→ **What to work on**
What lines in the material hold the string "MNPFVKRVSEEILIQLLDDLETDGVFNLSEKRAILEGNQITANKARETIDAVRMKGQRACEMMIQRLHNIDPTLSKQLALSPAKGENTQFIKATFIAQLLLSLIQI"? Copy out each of them.

→ **Dataset content**
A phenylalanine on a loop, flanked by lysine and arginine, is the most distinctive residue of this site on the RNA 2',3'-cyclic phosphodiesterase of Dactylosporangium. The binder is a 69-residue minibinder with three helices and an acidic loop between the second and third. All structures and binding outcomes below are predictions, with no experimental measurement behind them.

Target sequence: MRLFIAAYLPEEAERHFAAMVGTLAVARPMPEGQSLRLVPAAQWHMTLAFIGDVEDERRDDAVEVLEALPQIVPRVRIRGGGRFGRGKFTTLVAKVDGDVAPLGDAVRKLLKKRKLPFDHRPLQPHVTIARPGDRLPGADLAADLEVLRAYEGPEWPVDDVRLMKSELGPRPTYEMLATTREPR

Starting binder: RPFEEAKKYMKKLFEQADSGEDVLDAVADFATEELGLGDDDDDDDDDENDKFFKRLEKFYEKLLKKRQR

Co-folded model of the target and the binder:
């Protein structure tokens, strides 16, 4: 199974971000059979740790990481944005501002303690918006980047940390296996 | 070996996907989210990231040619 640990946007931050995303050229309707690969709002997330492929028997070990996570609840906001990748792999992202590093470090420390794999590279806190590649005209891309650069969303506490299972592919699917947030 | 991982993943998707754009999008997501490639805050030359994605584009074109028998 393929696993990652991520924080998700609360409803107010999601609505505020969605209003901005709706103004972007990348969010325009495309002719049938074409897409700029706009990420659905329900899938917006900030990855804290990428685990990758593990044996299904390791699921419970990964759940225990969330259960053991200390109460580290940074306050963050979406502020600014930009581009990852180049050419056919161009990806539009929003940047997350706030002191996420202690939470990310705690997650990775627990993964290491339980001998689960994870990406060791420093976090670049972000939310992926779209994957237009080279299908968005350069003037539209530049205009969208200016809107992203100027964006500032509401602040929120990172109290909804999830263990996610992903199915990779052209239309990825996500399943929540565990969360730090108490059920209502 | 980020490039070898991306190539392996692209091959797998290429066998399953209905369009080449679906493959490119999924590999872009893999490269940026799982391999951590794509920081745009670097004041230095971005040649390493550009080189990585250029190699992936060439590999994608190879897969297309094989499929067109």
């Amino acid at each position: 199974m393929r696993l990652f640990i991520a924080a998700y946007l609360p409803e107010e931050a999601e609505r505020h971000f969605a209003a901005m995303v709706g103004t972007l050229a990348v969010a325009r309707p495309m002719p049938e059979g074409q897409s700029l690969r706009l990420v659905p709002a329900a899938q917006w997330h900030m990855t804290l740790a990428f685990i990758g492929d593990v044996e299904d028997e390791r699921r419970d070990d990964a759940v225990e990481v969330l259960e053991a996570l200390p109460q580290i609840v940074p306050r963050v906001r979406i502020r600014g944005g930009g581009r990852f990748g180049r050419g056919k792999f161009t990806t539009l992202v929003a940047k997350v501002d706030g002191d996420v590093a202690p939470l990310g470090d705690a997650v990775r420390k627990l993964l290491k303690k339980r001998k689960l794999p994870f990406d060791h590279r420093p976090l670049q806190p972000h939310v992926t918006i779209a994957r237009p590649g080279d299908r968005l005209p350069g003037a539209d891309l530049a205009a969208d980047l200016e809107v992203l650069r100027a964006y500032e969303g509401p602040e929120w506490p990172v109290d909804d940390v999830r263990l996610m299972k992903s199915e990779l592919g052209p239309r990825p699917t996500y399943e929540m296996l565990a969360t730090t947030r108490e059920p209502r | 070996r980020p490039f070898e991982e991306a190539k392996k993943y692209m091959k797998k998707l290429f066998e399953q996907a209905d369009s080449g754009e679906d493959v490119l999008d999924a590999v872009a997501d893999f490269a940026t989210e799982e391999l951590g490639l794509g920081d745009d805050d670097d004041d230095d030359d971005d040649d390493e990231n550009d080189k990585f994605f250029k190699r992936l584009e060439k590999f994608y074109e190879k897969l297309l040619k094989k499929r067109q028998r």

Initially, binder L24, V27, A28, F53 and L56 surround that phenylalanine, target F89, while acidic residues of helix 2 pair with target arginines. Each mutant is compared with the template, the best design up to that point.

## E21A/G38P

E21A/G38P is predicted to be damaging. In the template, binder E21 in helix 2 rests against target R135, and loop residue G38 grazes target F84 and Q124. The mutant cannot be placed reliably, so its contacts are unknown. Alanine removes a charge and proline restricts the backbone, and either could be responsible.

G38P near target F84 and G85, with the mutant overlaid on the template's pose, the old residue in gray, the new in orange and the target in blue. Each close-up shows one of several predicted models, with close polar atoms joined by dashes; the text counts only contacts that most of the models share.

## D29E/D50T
==
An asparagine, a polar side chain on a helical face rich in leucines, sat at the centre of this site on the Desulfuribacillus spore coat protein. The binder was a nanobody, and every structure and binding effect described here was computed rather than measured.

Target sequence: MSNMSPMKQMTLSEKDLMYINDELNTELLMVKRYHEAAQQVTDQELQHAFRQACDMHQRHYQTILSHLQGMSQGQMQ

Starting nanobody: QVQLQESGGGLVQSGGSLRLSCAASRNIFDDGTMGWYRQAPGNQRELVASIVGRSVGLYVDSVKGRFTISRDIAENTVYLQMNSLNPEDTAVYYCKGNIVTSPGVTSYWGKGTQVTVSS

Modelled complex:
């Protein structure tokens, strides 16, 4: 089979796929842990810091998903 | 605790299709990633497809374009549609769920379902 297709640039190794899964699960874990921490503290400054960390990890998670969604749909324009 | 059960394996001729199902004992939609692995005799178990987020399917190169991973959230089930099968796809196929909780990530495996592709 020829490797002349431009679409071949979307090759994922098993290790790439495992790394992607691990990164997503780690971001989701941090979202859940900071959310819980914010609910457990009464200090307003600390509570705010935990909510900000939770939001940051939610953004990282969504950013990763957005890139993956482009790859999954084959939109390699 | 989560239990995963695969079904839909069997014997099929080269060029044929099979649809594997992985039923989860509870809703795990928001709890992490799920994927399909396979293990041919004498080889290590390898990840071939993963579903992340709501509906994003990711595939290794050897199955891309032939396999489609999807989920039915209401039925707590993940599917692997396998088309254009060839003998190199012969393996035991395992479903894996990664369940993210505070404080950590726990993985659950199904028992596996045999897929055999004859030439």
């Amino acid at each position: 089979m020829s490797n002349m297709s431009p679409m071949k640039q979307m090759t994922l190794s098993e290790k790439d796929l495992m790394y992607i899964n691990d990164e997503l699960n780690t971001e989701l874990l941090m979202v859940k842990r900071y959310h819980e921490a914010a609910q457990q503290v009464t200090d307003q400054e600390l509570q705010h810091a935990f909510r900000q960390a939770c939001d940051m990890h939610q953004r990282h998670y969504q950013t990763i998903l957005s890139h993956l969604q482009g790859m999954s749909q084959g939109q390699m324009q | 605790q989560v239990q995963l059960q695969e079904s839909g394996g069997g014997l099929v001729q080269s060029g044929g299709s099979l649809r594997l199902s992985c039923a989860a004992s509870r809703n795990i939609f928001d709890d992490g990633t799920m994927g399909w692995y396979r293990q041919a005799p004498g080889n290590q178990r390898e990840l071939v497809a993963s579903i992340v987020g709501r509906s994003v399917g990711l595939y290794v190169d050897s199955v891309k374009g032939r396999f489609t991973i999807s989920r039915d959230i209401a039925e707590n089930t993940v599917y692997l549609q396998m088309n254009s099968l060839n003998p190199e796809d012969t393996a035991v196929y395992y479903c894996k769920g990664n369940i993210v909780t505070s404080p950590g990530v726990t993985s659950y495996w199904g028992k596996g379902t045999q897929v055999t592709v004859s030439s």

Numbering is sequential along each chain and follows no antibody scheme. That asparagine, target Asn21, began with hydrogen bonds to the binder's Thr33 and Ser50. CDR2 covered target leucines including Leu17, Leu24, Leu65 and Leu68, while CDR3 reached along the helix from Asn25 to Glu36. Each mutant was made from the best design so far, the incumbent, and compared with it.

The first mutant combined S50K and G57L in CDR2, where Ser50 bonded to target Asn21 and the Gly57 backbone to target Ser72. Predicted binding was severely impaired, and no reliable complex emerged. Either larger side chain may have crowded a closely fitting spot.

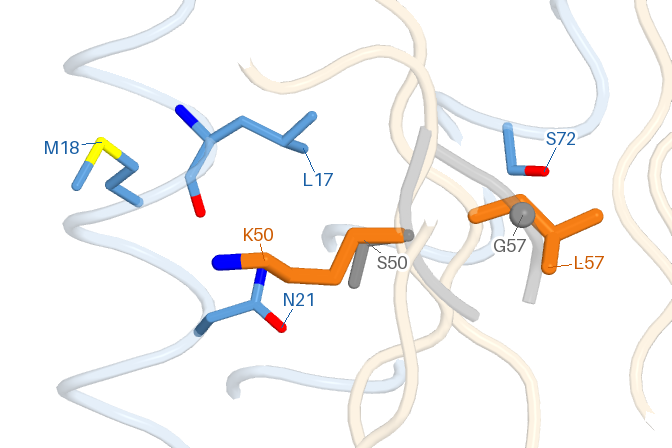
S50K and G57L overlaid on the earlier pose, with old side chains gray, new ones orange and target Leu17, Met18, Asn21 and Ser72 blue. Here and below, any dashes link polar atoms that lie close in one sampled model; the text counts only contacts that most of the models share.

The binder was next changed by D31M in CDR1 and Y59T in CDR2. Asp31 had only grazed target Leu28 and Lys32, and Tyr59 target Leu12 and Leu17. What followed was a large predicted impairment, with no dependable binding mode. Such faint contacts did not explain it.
...
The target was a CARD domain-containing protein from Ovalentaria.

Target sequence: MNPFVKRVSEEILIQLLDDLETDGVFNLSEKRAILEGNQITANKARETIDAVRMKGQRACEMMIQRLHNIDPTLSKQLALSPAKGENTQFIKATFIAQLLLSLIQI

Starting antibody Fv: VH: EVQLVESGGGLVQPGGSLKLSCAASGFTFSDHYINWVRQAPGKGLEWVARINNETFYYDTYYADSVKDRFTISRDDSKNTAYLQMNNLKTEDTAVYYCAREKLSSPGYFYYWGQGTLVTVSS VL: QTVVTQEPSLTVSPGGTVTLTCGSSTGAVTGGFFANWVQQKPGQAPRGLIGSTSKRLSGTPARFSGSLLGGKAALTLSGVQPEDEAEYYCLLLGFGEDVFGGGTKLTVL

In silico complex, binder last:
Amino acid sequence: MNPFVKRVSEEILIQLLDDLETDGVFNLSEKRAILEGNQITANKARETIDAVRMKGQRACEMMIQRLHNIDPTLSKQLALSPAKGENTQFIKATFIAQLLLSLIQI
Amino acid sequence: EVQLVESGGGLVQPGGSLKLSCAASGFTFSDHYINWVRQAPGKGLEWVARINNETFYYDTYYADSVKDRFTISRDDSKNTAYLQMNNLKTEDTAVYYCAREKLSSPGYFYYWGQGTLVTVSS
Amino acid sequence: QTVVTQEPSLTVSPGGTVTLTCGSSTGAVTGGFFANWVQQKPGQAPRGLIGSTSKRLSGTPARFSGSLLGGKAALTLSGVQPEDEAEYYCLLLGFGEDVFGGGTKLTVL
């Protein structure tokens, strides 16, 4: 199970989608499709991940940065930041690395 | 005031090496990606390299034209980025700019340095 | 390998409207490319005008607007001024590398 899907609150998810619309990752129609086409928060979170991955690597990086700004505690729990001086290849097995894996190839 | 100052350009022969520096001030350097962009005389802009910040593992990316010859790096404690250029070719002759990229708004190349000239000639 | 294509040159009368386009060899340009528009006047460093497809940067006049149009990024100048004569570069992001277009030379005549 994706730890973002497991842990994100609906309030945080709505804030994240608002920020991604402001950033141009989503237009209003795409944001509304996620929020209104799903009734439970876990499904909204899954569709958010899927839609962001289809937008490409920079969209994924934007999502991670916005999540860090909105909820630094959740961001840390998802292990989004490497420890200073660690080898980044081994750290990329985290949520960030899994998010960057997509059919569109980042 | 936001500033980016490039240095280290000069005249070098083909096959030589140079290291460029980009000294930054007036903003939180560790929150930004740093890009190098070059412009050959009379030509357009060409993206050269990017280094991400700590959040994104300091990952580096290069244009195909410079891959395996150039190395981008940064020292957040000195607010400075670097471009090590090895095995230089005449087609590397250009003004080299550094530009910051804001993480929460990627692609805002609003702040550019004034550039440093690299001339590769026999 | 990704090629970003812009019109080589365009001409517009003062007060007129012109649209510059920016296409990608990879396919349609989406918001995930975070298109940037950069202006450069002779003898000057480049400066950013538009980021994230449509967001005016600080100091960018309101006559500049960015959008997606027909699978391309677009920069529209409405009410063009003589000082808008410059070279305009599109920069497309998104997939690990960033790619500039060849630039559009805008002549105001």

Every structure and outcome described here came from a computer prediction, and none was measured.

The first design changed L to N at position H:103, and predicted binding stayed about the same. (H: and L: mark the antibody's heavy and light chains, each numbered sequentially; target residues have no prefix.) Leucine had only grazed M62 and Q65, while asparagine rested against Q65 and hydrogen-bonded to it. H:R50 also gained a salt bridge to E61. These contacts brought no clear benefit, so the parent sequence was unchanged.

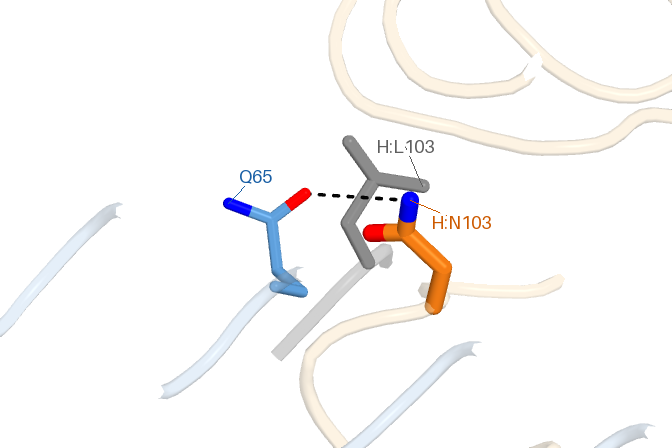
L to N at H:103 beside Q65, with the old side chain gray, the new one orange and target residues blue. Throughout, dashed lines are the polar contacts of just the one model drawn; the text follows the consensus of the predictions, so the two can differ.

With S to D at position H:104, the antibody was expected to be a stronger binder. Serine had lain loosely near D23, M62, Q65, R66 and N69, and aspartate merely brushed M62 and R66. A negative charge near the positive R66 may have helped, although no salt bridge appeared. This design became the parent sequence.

→ **Result of the exercise**
Target sequence: MNPFVKRVSEEILIQLLDDLETDGVFNLSEKRAILEGNQITANKARETIDAVRMKGQRACEMMIQRLHNIDPTLSKQLALSPAKGENTQFIKATFIAQLLLSLIQI
Amino acid sequence: MNPFVKRVSEEILIQLLDDLETDGVFNLSEKRAILEGNQITANKARETIDAVRMKGQRACEMMIQRLHNIDPTLSKQLALSPAKGENTQFIKATFIAQLLLSLIQI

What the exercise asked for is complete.